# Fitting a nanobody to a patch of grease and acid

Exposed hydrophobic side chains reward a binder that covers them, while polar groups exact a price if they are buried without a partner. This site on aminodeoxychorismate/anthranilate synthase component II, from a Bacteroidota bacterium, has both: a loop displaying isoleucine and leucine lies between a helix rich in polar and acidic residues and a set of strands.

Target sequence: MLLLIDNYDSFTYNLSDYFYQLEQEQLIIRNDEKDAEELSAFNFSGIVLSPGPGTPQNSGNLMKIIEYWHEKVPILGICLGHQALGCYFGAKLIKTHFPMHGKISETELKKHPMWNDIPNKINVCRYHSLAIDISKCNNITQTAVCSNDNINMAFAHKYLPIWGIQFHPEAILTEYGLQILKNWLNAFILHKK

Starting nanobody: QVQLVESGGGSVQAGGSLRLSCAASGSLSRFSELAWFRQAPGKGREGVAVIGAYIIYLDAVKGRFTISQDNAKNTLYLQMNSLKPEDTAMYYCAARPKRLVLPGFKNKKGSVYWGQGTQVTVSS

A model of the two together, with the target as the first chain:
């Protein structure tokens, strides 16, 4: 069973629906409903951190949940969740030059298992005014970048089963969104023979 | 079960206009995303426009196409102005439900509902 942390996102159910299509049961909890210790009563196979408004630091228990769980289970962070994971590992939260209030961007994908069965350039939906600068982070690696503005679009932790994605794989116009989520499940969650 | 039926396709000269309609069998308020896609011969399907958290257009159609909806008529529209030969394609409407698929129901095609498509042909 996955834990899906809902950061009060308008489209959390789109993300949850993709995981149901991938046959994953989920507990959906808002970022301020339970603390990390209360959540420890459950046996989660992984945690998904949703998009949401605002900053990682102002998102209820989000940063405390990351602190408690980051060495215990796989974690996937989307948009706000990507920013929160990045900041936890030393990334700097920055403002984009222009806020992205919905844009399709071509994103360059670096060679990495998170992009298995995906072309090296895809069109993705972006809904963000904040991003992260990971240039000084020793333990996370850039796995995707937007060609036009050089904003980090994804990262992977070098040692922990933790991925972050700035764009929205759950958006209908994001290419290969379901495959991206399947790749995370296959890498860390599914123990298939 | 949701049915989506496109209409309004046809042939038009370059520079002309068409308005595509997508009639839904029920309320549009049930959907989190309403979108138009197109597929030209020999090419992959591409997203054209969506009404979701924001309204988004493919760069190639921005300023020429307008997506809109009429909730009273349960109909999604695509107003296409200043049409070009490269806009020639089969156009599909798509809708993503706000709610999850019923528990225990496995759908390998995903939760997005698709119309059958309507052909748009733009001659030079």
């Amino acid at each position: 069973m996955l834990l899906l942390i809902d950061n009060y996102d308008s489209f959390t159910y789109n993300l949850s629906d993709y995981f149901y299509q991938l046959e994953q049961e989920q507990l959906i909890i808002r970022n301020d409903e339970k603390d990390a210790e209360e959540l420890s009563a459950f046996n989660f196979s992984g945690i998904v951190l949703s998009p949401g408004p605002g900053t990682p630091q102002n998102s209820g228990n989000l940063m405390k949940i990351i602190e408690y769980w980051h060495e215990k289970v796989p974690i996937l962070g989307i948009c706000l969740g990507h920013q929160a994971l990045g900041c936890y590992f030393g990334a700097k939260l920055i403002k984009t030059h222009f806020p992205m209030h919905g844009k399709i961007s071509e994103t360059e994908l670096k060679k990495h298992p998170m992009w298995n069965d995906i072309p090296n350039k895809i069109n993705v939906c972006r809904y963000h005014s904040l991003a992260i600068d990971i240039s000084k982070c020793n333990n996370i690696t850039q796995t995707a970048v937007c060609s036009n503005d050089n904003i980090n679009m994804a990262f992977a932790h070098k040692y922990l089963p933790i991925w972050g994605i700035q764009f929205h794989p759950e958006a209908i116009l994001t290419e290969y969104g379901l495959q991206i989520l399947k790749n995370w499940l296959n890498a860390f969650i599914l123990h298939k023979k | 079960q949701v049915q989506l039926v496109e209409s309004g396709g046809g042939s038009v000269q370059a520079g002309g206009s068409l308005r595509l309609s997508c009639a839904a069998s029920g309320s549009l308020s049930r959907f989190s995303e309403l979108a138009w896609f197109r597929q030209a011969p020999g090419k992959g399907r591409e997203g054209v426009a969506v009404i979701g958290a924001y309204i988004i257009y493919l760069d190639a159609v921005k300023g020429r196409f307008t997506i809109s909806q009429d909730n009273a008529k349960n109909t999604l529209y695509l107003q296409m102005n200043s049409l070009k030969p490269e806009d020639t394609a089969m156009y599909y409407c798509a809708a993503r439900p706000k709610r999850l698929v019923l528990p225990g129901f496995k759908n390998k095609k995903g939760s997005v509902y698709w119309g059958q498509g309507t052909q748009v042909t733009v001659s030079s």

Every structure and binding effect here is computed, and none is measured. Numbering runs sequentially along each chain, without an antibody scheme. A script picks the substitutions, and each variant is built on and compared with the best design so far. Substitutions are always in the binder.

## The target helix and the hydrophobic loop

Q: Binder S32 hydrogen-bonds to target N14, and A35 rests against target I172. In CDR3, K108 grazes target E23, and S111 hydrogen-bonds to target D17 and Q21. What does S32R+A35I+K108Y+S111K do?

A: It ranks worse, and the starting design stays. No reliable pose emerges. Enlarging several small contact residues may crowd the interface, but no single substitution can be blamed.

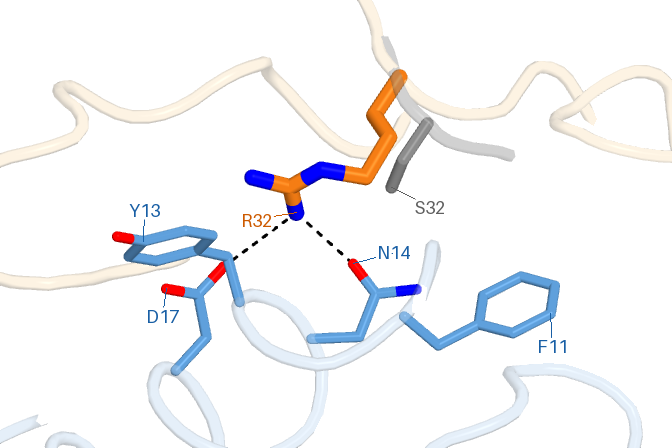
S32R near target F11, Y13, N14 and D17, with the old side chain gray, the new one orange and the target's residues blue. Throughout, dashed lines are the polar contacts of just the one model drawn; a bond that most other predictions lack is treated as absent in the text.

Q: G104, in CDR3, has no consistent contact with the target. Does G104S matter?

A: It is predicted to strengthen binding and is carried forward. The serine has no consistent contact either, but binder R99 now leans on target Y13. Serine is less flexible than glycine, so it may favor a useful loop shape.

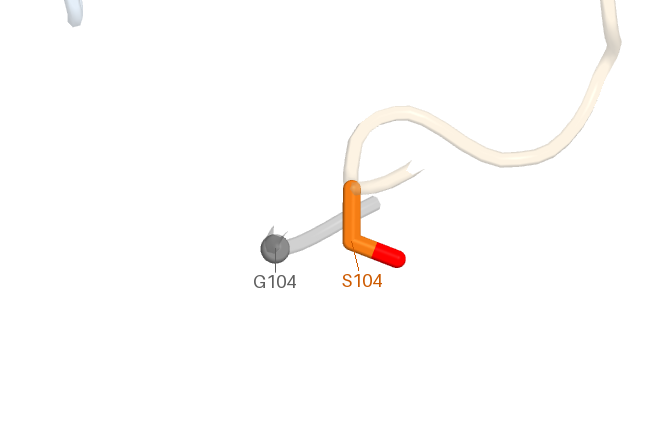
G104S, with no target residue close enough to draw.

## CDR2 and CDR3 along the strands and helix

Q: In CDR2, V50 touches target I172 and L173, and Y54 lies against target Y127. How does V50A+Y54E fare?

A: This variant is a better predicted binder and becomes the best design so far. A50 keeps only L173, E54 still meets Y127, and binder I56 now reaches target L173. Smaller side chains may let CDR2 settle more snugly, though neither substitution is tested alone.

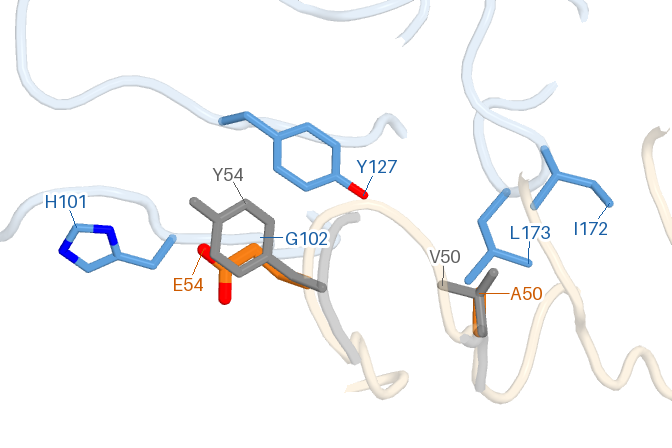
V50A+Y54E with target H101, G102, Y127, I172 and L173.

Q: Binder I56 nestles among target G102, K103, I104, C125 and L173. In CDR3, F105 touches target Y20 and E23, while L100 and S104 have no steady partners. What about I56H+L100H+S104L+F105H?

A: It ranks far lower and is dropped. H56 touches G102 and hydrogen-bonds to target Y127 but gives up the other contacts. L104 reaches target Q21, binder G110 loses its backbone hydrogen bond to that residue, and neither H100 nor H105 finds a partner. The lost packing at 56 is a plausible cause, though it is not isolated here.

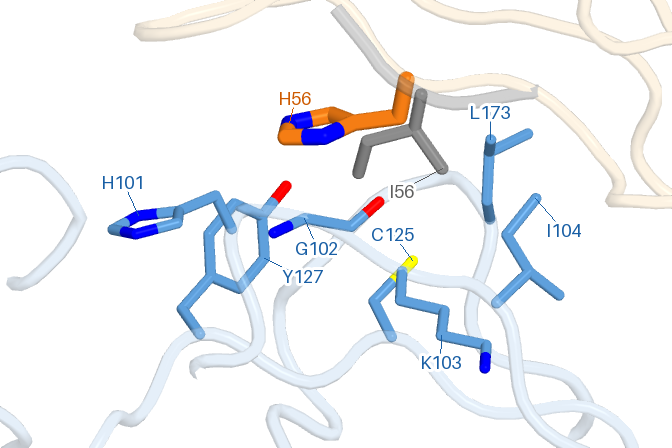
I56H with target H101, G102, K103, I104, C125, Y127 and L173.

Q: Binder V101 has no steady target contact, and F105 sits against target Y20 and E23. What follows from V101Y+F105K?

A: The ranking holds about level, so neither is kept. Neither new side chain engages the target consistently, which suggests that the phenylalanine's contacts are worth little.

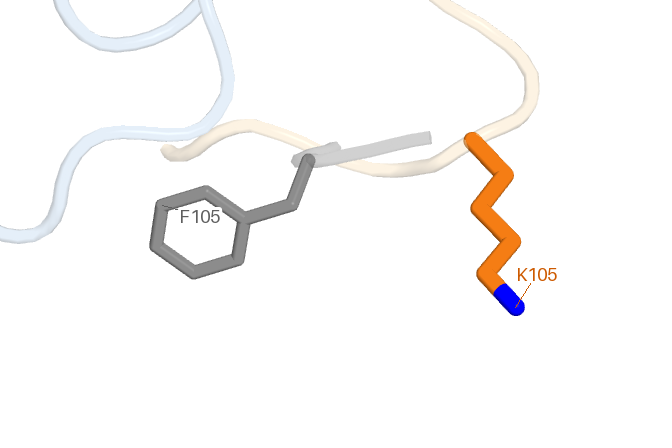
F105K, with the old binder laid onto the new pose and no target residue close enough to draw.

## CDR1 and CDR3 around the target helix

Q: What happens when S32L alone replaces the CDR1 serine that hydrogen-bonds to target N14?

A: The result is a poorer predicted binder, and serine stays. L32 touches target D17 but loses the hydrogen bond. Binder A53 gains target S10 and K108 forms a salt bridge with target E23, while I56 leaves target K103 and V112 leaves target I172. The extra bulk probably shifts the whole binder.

======

▶ [What you will do]: Return the listing verbatim, pictures omitted.

▶ [Result for this task]:
# Fitting a nanobody to a patch of grease and acid

Exposed hydrophobic side chains reward a binder that covers them, while polar groups exact a price if they are buried without a partner. This site on aminodeoxychorismate/anthranilate synthase component II, from a Bacteroidota bacterium, has both: a loop displaying isoleucine and leucine lies between a helix rich in polar and acidic residues and a set of strands.

Target sequence: MLLLIDNYDSFTYNLSDYFYQLEQEQLIIRNDEKDAEELSAFNFSGIVLSPGPGTPQNSGNLMKIIEYWHEKVPILGICLGHQALGCYFGAKLIKTHFPMHGKISETELKKHPMWNDIPNKINVCRYHSLAIDISKCNNITQTAVCSNDNINMAFAHKYLPIWGIQFHPEAILTEYGLQILKNWLNAFILHKK

Starting nanobody: QVQLVESGGGSVQAGGSLRLSCAASGSLSRFSELAWFRQAPGKGREGVAVIGAYIIYLDAVKGRFTISQDNAKNTLYLQMNSLKPEDTAMYYCAARPKRLVLPGFKNKKGSVYWGQGTQVTVSS

A model of the two together, with the target as the first chain:
């Protein structure tokens, strides 16, 4: 069973629906409903951190949940969740030059298992005014970048089963969104023979 | 079960206009995303426009196409102005439900509902 942390996102159910299509049961909890210790009563196979408004630091228990769980289970962070994971590992939260209030961007994908069965350039939906600068982070690696503005679009932790994605794989116009989520499940969650 | 039926396709000269309609069998308020896609011969399907958290257009159609909806008529529209030969394609409407698929129901095609498509042909 996955834990899906809902950061009060308008489209959390789109993300949850993709995981149901991938046959994953989920507990959906808002970022301020339970603390990390209360959540420890459950046996989660992984945690998904949703998009949401605002900053990682102002998102209820989000940063405390990351602190408690980051060495215990796989974690996937989307948009706000990507920013929160990045900041936890030393990334700097920055403002984009222009806020992205919905844009399709071509994103360059670096060679990495998170992009298995995906072309090296895809069109993705972006809904963000904040991003992260990971240039000084020793333990996370850039796995995707937007060609036009050089904003980090994804990262992977070098040692922990933790991925972050700035764009929205759950958006209908994001290419290969379901495959991206399947790749995370296959890498860390599914123990298939 | 949701049915989506496109209409309004046809042939038009370059520079002309068409308005595509997508009639839904029920309320549009049930959907989190309403979108138009197109597929030209020999090419992959591409997203054209969506009404979701924001309204988004493919760069190639921005300023020429307008997506809109009429909730009273349960109909999604695509107003296409200043049409070009490269806009020639089969156009599909798509809708993503706000709610999850019923528990225990496995759908390998995903939760997005698709119309059958309507052909748009733009001659030079």
């Amino acid at each position: 069973m996955l834990l899906l942390i809902d950061n009060y996102d308008s489209f959390t159910y789109n993300l949850s629906d993709y995981f149901y299509q991938l046959e994953q049961e989920q507990l959906i909890i808002r970022n301020d409903e339970k603390d990390a210790e209360e959540l420890s009563a459950f046996n989660f196979s992984g945690i998904v951190l949703s998009p949401g408004p605002g900053t990682p630091q102002n998102s209820g228990n989000l940063m405390k949940i990351i602190e408690y769980w980051h060495e215990k289970v796989p974690i996937l962070g989307i948009c706000l969740g990507h920013q929160a994971l990045g900041c936890y590992f030393g990334a700097k939260l920055i403002k984009t030059h222009f806020p992205m209030h919905g844009k399709i961007s071509e994103t360059e994908l670096k060679k990495h298992p998170m992009w298995n069965d995906i072309p090296n350039k895809i069109n993705v939906c972006r809904y963000h005014s904040l991003a992260i600068d990971i240039s000084k982070c020793n333990n996370i690696t850039q796995t995707a970048v937007c060609s036009n503005d050089n904003i980090n679009m994804a990262f992977a932790h070098k040692y922990l089963p933790i991925w972050g994605i700035q764009f929205h794989p759950e958006a209908i116009l994001t290419e290969y969104g379901l495959q991206i989520l399947k790749n995370w499940l296959n890498a860390f969650i599914l123990h298939k023979k | 079960q949701v049915q989506l039926v496109e209409s309004g396709g046809g042939s038009v000269q370059a520079g002309g206009s068409l308005r595509l309609s997508c009639a839904a069998s029920g309320s549009l308020s049930r959907f989190s995303e309403l979108a138009w896609f197109r597929q030209a011969p020999g090419k992959g399907r591409e997203g054209v426009a969506v009404i979701g958290a924001y309204i988004i257009y493919l760069d190639a159609v921005k300023g020429r196409f307008t997506i809109s909806q009429d909730n009273a008529k349960n109909t999604l529209y695509l107003q296409m102005n200043s049409l070009k030969p490269e806009d020639t394609a089969m156009y599909y409407c798509a809708a993503r439900p706000k709610r999850l698929v019923l528990p225990g129901f496995k759908n390998k095609k995903g939760s997005v509902y698709w119309g059958q498509g309507t052909q748009v042909t733009v001659s030079s």

Every structure and binding effect here is computed, and none is measured. Numbering runs sequentially along each chain, without an antibody scheme. A script picks the substitutions, and each variant is built on and compared with the best design so far. Substitutions are always in the binder.

## The target helix and the hydrophobic loop

Q: Binder S32 hydrogen-bonds to target N14, and A35 rests against target I172. In CDR3, K108 grazes target E23, and S111 hydrogen-bonds to target D17 and Q21. What does S32R+A35I+K108Y+S111K do?

A: It ranks worse, and the starting design stays. No reliable pose emerges. Enlarging several small contact residues may crowd the interface, but no single substitution can be blamed.

S32R near target F11, Y13, N14 and D17, with the old side chain gray, the new one orange and the target's residues blue. Throughout, dashed lines are the polar contacts of just the one model drawn; a bond that most other predictions lack is treated as absent in the text.

Q: G104, in CDR3, has no consistent contact with the target. Does G104S matter?

A: It is predicted to strengthen binding and is carried forward. The serine has no consistent contact either, but binder R99 now leans on target Y13. Serine is less flexible than glycine, so it may favor a useful loop shape.

G104S, with no target residue close enough to draw.

## CDR2 and CDR3 along the strands and helix

Q: In CDR2, V50 touches target I172 and L173, and Y54 lies against target Y127. How does V50A+Y54E fare?

A: This variant is a better predicted binder and becomes the best design so far. A50 keeps only L173, E54 still meets Y127, and binder I56 now reaches target L173. Smaller side chains may let CDR2 settle more snugly, though neither substitution is tested alone.

V50A+Y54E with target H101, G102, Y127, I172 and L173.

Q: Binder I56 nestles among target G102, K103, I104, C125 and L173. In CDR3, F105 touches target Y20 and E23, while L100 and S104 have no steady partners. What about I56H+L100H+S104L+F105H?

A: It ranks far lower and is dropped. H56 touches G102 and hydrogen-bonds to target Y127 but gives up the other contacts. L104 reaches target Q21, binder G110 loses its backbone hydrogen bond to that residue, and neither H100 nor H105 finds a partner. The lost packing at 56 is a plausible cause, though it is not isolated here.

I56H with target H101, G102, K103, I104, C125, Y127 and L173.

Q: Binder V101 has no steady target contact, and F105 sits against target Y20 and E23. What follows from V101Y+F105K?

A: The ranking holds about level, so neither is kept. Neither new side chain engages the target consistently, which suggests that the phenylalanine's contacts are worth little.

F105K, with the old binder laid onto the new pose and no target residue close enough to draw.

## CDR1 and CDR3 around the target helix

Q: What happens when S32L alone replaces the CDR1 serine that hydrogen-bonds to target N14?

A: The result is a poorer predicted binder, and serine stays. L32 touches target D17 but loses the hydrogen bond. Binder A53 gains target S10 and K108 forms a salt bridge with target E23, while I56 leaves target K103 and V112 leaves target I172. The extra bulk probably shifts the whole binder.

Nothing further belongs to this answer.